Invest in a comfy mattress
Sleeping on an old lumpy and squeaky mattress can really mess with your sleep, especially if you share the bed. All the noise, motions and bumps will annoy you and wake you up during the night. Luckily, you can always find quality mattresses that will fix all of that. If you’re looking for top quality products, click here and check out some memory foam mattresses. These are firm, cool and flappable, meaning you get two firmness levels, depending on your preferences.
Go easy on the caffeine
If you feel overly sleepy, coffee might aid in keeping you awake, but it also might be the cause of your sleep problems in the evening. Caffeine messes with your melatonin production, making it harder for you to fall asleep and waking you up earlier in the morning. Even if you only indulge in one or two cups of coffee during the day, it can still cause you to lose sleep, so limit your intake carefully. Alcohol is another substance you might want to give up. It affects your sleep quality and even causes sleep illnesses like apnea.
Take a warm bath
While there’s not a lot of scientific proof behind it, people always report better sleep after they take a warm bath. It’s relaxing and it makes you feel comfortable in your skin, so you can enjoy a good night’s sleep.

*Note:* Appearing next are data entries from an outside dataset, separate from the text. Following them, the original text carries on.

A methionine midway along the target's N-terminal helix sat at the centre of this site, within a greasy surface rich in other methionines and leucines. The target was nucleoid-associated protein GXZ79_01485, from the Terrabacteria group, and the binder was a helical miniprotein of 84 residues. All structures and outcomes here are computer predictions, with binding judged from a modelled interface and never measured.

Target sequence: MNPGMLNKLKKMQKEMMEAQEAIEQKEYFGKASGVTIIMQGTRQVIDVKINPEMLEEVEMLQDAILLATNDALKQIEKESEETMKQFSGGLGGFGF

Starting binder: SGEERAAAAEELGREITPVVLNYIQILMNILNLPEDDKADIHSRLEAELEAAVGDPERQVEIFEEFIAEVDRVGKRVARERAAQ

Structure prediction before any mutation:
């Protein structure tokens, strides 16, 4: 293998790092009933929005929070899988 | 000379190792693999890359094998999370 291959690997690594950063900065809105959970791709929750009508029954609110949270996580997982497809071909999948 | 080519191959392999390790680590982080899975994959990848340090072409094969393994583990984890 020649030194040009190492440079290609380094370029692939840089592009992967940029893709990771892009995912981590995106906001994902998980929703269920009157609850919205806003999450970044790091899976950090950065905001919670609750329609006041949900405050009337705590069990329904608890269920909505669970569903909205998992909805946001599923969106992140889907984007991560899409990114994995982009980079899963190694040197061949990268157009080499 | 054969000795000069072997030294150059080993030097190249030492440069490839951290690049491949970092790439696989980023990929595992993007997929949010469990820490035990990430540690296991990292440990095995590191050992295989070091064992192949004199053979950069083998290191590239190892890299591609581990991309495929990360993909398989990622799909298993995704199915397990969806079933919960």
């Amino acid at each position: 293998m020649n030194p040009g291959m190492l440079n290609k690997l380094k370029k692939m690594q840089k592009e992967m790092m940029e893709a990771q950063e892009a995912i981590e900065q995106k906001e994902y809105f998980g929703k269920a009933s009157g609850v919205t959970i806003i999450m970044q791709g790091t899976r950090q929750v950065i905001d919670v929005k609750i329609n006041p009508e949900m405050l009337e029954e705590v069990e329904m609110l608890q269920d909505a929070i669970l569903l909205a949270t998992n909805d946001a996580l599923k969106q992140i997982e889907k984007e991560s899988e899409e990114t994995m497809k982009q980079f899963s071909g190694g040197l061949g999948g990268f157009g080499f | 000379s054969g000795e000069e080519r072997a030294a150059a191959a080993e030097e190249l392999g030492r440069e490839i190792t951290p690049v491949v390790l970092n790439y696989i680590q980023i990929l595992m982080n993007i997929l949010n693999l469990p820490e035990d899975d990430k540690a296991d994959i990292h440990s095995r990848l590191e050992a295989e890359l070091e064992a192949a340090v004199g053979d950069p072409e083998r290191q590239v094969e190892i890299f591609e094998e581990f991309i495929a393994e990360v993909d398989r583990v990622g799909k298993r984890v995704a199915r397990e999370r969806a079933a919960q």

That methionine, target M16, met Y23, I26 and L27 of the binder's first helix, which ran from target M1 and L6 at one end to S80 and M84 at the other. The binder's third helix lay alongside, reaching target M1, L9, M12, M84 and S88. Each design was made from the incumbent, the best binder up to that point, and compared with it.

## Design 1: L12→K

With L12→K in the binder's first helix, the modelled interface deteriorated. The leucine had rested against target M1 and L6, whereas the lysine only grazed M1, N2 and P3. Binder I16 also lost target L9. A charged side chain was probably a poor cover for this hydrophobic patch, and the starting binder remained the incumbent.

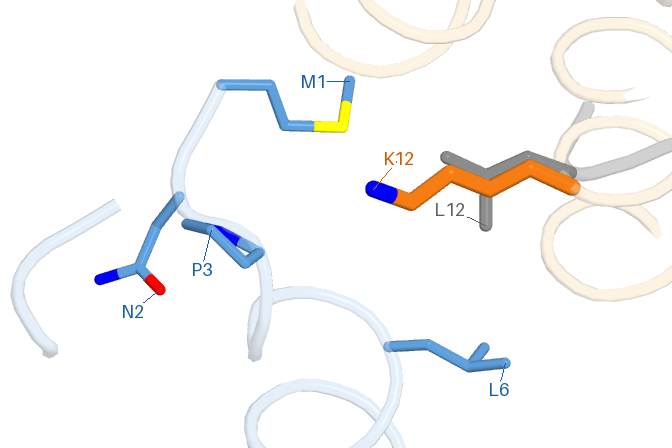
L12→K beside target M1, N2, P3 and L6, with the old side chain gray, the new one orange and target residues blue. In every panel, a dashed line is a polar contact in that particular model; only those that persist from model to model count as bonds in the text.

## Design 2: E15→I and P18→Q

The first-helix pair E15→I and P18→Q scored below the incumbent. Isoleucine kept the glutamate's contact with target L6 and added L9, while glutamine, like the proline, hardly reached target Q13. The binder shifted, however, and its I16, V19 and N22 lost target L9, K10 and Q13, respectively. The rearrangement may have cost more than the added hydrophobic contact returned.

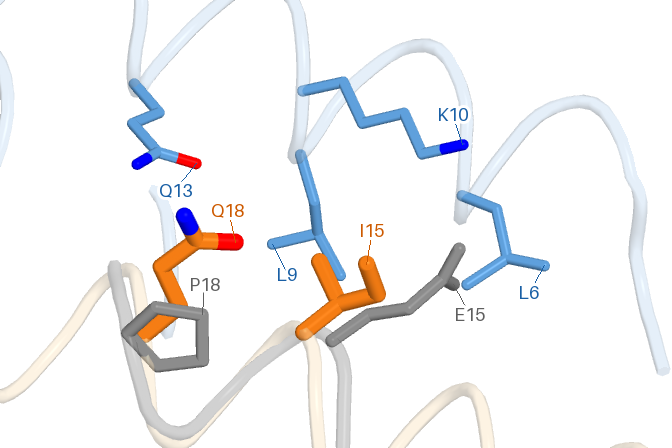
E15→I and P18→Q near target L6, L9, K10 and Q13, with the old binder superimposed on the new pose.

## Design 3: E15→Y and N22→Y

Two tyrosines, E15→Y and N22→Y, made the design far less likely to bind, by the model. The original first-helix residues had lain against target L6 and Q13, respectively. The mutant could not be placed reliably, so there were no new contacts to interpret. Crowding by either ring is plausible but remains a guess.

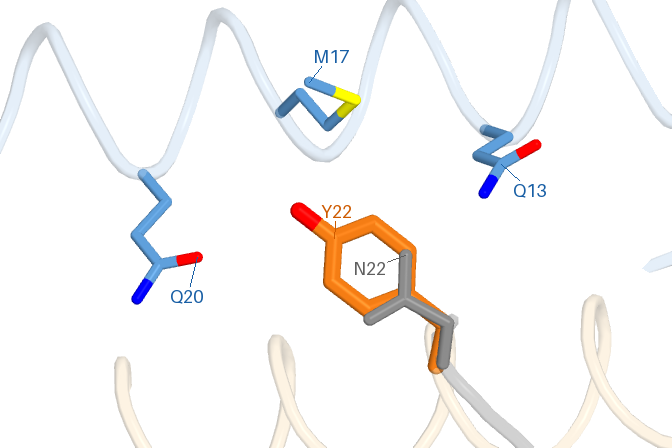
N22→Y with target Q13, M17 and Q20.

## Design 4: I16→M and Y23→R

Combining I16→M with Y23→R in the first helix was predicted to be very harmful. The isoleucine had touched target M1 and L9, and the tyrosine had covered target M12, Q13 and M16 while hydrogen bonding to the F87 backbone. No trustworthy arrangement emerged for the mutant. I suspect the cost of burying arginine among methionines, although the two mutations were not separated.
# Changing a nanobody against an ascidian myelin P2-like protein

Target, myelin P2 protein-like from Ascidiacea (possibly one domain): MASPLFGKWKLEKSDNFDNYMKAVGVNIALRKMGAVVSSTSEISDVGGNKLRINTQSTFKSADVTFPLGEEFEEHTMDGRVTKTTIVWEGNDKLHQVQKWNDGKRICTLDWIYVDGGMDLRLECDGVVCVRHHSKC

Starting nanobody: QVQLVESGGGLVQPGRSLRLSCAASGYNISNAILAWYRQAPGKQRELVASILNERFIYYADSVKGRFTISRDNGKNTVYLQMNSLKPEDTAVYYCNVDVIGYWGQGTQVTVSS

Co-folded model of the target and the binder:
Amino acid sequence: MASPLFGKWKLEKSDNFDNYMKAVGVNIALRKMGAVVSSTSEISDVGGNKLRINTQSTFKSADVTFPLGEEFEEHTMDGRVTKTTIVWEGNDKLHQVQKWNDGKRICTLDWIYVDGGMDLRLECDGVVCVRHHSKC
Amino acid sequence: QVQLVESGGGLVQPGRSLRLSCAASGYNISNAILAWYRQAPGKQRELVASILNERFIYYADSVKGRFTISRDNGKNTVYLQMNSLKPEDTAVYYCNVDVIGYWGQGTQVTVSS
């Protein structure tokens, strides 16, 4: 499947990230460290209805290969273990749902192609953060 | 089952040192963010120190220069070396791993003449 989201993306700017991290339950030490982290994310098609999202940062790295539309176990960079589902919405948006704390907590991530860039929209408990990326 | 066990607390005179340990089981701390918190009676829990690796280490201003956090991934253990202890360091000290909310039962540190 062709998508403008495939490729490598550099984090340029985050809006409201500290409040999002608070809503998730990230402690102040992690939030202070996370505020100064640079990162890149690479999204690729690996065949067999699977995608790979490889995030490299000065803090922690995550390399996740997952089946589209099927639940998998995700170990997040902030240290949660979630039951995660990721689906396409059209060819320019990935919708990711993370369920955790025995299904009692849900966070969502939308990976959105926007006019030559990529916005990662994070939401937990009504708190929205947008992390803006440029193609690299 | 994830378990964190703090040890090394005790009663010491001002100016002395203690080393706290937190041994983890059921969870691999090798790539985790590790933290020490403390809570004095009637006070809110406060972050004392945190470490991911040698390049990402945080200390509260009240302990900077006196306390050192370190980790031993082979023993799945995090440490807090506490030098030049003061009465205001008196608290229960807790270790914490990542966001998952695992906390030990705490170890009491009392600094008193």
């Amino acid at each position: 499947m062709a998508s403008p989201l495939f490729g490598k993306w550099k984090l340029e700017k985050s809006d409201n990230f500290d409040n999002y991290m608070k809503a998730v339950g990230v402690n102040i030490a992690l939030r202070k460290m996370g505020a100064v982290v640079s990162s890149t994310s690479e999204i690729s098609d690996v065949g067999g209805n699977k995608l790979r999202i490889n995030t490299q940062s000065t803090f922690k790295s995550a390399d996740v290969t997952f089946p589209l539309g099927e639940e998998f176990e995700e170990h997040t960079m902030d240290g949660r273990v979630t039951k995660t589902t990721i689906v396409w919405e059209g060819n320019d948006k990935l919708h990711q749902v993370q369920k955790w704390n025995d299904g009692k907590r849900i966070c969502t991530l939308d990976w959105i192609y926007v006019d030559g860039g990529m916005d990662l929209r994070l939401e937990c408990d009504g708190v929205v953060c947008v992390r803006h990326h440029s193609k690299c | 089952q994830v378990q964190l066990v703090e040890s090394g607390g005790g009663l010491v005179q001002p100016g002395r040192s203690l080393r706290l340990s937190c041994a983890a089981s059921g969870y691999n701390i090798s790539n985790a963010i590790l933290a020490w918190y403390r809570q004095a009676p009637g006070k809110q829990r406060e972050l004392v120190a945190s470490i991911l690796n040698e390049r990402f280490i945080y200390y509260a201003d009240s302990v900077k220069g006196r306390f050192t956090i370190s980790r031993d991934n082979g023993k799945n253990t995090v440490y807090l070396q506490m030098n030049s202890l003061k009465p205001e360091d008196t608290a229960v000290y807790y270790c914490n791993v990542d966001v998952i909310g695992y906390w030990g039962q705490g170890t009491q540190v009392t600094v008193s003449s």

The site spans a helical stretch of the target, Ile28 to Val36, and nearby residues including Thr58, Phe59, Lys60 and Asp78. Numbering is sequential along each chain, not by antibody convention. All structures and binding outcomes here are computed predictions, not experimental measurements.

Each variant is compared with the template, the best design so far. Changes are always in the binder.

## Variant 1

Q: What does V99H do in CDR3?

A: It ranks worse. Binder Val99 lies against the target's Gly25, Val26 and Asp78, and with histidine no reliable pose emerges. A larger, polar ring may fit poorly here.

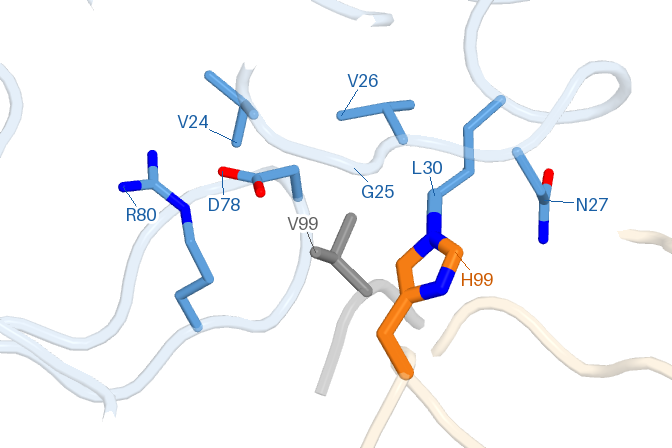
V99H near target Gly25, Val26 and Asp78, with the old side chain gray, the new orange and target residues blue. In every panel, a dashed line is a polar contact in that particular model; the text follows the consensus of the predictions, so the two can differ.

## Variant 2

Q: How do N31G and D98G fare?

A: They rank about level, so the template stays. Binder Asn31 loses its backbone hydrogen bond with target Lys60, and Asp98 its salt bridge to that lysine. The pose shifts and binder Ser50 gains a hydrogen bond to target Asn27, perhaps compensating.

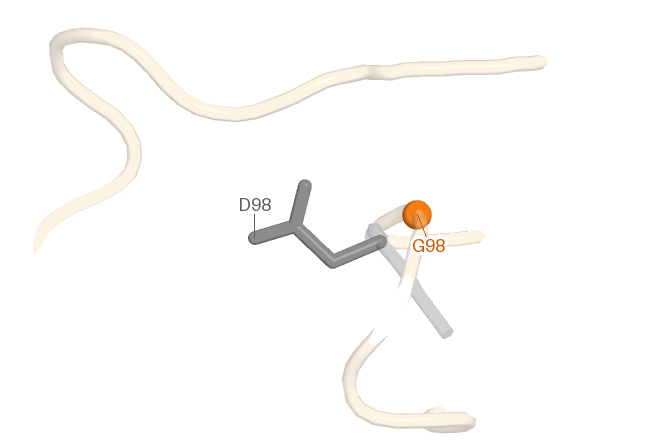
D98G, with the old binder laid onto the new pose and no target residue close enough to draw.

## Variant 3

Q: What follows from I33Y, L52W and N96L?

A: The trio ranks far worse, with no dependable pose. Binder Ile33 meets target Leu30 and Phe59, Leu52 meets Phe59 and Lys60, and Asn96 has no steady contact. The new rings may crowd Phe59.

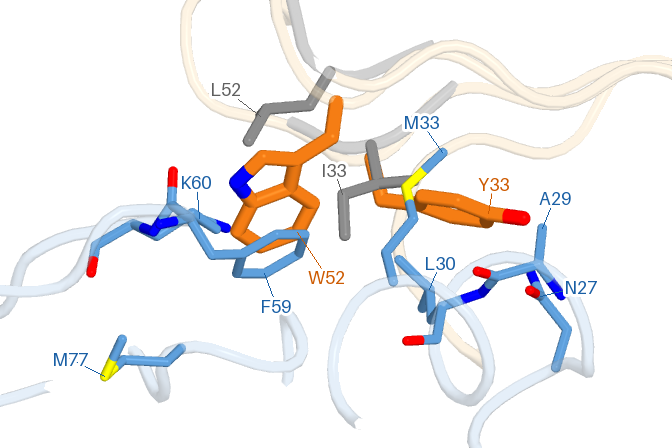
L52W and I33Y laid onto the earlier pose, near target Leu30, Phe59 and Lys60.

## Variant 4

Keep your hands and feet toasty
Here’s something that’s backed up by research: a warm bottle against your feet or hands can make you fall asleep faster. If you don’t have access to it, just wear socks. This doesn’t apply to everyone, so you might want to experiment with it.
…but keep your room cool
You might enjoy warm feet and hands when you go to sleep, but your brain maintains the best sleep when you doze off in a room that’s a little bit on the colder side. Set your thermostat lower, even to chilly 60 degrees and see how you sleep.
Go with lavender scents
Lavender scent has been helping people sleep for centuries. It can cause a deeper sleep and a fresh morning. While men and women sleep differently in lavender-scented rooms, both benefit!
Are you feeling a little sleepy after all the information you’ve been provided? Put these tips to good use and go hit the bed right now!